Доктор, сообщивший мне результаты «кроличьего теста»[8]
, приятельствовал с тетей Джин и сказал, что может «помочь». Помощь эта заключалась в пристройстве меня в дом для незамужних матерей недалеко от города, которым заправлял его друг. «Всё остальное, – благочестиво заметил он, – нелегально».С ужасом я перебирала в голове истории о мясниках и абортариях из газеты «Дейли Ньюс», которые слышала в школе и в пересказе подруг. О дешевых абортах на кухонных столах. Фрэнси – подруга Джин – умерла в прошлом году по пути в больницу после попытки выскоблиться ручкой художественной кисточки номер один.

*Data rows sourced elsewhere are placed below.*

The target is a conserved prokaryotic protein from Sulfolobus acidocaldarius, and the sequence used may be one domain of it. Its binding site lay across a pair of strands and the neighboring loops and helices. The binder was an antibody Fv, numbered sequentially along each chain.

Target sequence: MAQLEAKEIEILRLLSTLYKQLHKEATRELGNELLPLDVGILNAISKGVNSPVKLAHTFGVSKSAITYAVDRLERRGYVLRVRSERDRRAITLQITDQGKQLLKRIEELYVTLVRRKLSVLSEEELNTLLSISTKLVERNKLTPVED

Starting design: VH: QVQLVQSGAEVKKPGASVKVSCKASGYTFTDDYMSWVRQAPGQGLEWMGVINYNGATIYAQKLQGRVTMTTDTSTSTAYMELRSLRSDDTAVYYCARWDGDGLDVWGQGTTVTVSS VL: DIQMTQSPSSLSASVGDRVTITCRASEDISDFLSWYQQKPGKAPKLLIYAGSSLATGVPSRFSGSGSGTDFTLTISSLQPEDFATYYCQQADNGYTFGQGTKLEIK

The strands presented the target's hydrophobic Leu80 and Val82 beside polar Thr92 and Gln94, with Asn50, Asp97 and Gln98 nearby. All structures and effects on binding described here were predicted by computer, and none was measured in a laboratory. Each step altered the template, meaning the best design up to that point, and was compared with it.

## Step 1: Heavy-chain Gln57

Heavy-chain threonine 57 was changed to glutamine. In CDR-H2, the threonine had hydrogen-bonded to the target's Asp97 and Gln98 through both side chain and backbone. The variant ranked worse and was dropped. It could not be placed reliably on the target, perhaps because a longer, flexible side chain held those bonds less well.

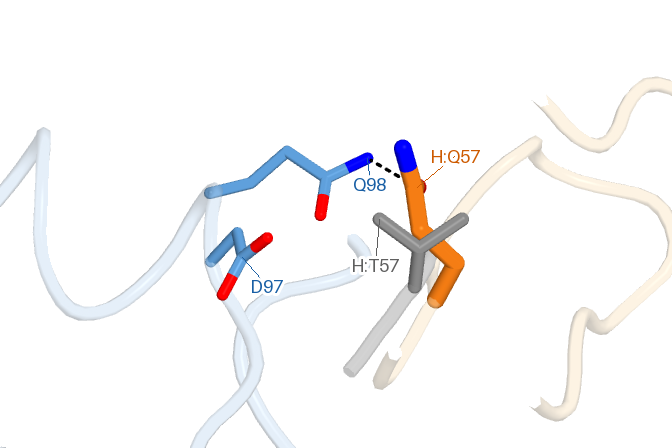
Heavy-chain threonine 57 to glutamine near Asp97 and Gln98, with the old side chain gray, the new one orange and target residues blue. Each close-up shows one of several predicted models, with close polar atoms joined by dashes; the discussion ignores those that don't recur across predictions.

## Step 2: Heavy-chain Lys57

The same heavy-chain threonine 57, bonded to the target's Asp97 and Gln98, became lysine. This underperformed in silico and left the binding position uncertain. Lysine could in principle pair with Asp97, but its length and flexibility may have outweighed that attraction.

Эти кошмары никто не выдумывал, и встречались они довольно часто. В коридорах неотложки я насмотрелась на жертв халтурных абортов, лежавших на окровавленных носилках.

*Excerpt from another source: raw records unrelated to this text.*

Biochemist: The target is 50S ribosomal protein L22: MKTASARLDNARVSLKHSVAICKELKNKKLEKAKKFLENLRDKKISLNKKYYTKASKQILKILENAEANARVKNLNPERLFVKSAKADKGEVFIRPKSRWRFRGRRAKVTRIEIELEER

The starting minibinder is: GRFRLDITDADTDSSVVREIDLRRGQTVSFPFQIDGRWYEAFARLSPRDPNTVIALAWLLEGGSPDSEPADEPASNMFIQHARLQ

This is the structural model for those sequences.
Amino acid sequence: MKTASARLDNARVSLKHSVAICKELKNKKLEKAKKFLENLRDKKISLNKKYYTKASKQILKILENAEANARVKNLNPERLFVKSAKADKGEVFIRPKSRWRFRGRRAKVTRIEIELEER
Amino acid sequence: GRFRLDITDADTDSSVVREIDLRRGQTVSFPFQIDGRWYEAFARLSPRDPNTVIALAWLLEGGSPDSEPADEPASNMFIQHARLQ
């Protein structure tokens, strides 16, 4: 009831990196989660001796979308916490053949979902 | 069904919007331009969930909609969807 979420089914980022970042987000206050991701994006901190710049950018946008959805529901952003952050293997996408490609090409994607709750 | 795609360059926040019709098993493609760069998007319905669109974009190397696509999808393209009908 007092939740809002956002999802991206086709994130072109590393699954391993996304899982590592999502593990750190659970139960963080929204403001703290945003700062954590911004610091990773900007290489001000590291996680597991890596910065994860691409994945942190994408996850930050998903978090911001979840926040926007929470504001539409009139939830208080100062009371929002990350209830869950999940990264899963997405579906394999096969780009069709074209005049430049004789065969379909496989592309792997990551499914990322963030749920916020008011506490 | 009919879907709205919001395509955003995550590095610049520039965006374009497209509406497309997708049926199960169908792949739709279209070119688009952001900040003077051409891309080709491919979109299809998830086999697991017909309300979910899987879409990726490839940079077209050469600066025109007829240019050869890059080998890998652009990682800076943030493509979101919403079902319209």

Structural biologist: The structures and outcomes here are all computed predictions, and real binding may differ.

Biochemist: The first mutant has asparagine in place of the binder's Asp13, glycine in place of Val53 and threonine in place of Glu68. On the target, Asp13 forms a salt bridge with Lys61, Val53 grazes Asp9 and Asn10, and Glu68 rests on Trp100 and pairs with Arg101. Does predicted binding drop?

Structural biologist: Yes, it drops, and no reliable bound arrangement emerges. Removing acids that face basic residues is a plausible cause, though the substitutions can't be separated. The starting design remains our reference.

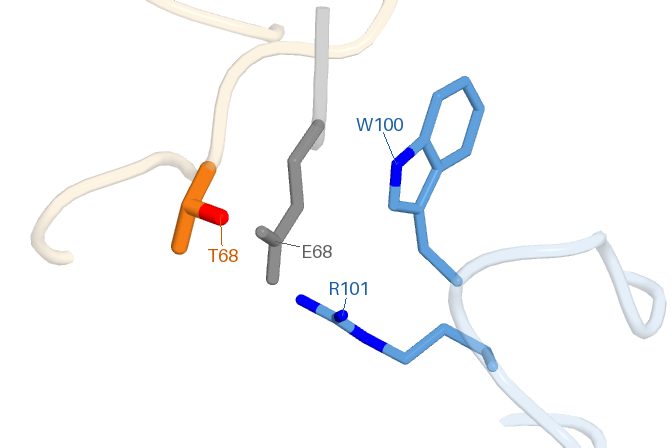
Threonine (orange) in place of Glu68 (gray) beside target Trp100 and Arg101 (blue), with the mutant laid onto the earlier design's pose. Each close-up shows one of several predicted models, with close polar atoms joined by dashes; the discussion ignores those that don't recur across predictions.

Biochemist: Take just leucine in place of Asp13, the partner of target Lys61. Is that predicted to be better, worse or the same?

К тому же у меня не было никаких связей.
По тусклым зимним улицам я шла к метро из кабинета врача, зная, что рожать не могу – это я знала с точностью, с неоспоримой уверенностью, какой прежде не ведала.
Девушка из Рабочей молодежной лиги, которая познакомила нас с Питером, когда-то делала аборт, но за триста долларов. Платил ее парень. У меня трехсот долларов не имелось, добыть их было негде, и я взяла с нее клятву хранить молчание, соврав, что ребенок не Питера. Надо было действовать – и поскорее.
Касторовое масло и дюжина таблеток бром-хинина не помогли.
После горчичных ванн я пошла сыпью, и от них толку тоже не было.
Не сработал и прыжок с парты в пустом классе Хантер – еще и очки едва не сломала.